Data for review Start Marker
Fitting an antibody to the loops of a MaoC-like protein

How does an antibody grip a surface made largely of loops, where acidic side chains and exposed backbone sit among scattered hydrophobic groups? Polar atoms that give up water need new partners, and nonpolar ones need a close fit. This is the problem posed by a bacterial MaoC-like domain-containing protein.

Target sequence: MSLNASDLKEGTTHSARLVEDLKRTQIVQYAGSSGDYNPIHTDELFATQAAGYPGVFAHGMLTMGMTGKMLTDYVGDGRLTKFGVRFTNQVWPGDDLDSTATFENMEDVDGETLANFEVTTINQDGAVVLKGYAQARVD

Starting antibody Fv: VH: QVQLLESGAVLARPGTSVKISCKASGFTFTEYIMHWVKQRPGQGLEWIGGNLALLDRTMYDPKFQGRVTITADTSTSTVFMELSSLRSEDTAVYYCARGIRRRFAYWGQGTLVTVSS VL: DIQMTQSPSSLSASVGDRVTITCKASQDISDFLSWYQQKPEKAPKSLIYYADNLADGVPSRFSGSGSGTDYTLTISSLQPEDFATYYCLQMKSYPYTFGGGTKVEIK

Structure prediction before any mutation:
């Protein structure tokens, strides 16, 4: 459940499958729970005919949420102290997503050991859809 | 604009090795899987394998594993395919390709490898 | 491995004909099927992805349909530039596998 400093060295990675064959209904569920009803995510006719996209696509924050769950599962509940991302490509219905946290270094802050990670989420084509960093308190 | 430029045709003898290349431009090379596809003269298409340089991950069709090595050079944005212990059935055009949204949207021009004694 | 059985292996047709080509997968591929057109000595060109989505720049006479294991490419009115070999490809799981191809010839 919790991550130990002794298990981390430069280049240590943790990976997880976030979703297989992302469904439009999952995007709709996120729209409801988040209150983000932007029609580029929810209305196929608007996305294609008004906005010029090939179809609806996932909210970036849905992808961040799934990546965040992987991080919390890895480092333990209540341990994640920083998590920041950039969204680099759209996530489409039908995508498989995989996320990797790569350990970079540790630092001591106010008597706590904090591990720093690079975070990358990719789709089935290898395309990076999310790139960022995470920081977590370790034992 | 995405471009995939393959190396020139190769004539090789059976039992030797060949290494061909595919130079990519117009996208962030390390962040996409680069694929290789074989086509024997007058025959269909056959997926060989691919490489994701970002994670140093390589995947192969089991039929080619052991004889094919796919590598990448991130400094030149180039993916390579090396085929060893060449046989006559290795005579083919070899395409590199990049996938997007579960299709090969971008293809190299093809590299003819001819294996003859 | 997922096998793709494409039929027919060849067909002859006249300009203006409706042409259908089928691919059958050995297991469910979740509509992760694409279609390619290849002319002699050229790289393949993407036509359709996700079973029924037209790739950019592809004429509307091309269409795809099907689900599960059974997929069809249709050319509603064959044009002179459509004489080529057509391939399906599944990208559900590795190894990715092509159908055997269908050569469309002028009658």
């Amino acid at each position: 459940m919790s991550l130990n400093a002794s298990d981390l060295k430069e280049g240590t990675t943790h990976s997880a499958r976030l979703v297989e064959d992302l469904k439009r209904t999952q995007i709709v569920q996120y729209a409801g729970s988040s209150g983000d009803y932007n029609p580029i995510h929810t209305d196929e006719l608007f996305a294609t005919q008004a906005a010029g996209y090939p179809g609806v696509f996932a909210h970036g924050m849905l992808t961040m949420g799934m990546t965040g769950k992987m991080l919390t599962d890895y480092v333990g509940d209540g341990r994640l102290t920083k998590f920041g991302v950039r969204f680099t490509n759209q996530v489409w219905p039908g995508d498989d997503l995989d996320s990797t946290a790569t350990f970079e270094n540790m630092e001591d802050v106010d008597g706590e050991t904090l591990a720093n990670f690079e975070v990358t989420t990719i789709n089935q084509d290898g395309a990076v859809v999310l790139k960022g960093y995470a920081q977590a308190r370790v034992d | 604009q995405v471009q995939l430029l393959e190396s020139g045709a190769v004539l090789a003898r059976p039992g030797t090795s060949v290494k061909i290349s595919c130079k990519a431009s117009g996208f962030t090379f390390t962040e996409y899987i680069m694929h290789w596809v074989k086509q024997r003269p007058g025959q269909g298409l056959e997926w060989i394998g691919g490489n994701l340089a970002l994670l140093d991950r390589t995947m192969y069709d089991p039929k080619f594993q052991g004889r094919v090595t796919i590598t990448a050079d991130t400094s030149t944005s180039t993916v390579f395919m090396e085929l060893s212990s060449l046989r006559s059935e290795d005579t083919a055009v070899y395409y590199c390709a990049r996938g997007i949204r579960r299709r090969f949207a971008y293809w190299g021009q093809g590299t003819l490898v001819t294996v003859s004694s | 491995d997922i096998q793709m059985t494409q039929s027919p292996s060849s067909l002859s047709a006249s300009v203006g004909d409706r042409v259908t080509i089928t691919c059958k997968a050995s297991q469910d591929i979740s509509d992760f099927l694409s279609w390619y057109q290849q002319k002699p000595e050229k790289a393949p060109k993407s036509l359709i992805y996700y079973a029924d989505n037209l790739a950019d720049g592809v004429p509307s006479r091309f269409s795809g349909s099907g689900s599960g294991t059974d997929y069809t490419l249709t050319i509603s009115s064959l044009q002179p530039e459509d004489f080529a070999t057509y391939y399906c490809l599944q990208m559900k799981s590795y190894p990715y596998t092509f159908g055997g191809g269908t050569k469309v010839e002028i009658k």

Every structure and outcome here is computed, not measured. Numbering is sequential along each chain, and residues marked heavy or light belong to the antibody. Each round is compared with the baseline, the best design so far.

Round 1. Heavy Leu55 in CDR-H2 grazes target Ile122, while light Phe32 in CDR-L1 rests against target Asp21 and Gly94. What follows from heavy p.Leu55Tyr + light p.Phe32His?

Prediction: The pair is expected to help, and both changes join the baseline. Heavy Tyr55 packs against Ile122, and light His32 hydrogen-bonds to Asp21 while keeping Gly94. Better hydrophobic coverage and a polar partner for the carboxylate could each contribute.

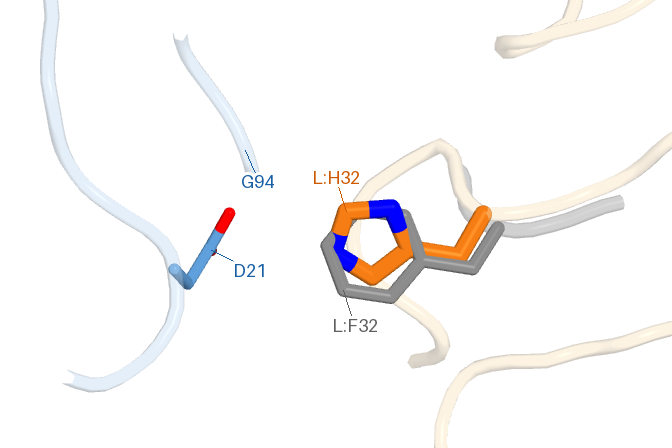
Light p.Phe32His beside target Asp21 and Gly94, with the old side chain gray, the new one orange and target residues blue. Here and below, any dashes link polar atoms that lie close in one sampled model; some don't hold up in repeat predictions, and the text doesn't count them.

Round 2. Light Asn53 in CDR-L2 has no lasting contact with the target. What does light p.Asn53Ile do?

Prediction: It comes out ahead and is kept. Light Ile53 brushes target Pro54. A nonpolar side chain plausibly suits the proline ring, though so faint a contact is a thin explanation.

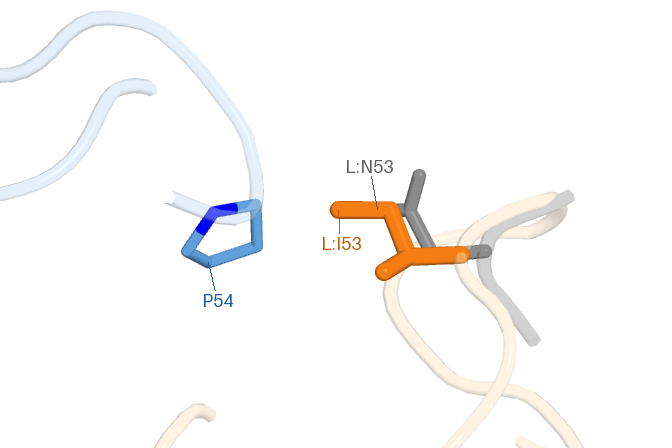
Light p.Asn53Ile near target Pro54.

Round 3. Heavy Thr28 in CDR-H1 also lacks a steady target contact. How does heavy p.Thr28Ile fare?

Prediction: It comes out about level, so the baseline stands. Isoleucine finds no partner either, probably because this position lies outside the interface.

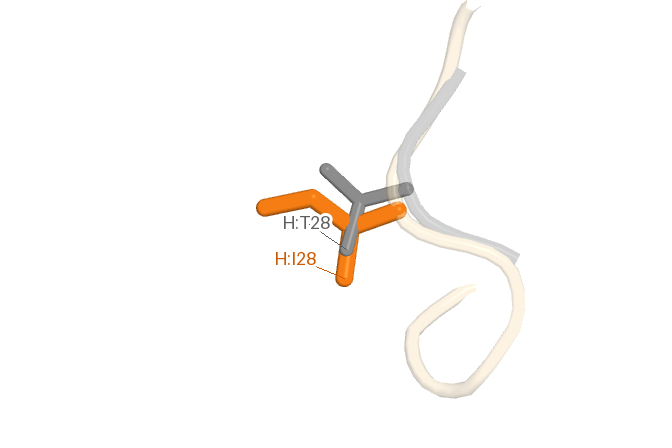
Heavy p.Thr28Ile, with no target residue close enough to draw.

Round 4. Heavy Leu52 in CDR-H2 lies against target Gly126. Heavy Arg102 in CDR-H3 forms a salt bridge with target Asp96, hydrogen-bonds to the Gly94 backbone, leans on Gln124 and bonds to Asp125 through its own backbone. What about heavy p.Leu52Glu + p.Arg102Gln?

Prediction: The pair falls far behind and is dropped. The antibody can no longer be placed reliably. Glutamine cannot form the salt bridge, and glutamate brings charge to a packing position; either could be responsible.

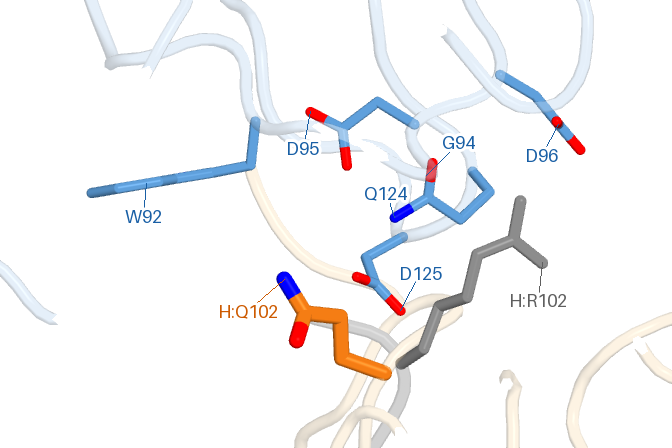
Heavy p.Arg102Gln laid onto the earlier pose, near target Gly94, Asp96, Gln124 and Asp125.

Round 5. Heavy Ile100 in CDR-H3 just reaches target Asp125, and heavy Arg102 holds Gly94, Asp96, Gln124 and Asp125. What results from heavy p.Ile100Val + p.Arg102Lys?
Data for review End Marker
* [Task to carry out]:
Could the stretch from the line with "Prediction: It comes out ahead" through the line with "Prediction: The pair falls" in the listing above be restated word for word, minus the pictures?

* [Solution for this task]:
Prediction: It comes out ahead and is kept. Light Ile53 brushes target Pro54. A nonpolar side chain plausibly suits the proline ring, though so faint a contact is a thin explanation.

Light p.Asn53Ile near target Pro54.

Round 3. Heavy Thr28 in CDR-H1 also lacks a steady target contact. How does heavy p.Thr28Ile fare?

Prediction: It comes out about level, so the baseline stands. Isoleucine finds no partner either, probably because this position lies outside the interface.

Heavy p.Thr28Ile, with no target residue close enough to draw.

Round 4. Heavy Leu52 in CDR-H2 lies against target Gly126. Heavy Arg102 in CDR-H3 forms a salt bridge with target Asp96, hydrogen-bonds to the Gly94 backbone, leans on Gln124 and bonds to Asp125 through its own backbone. What about heavy p.Leu52Glu + p.Arg102Gln?

Prediction: The pair falls far behind and is dropped. The antibody can no longer be placed reliably. Glutamine cannot form the salt bridge, and glutamate brings charge to a packing position; either could be responsible.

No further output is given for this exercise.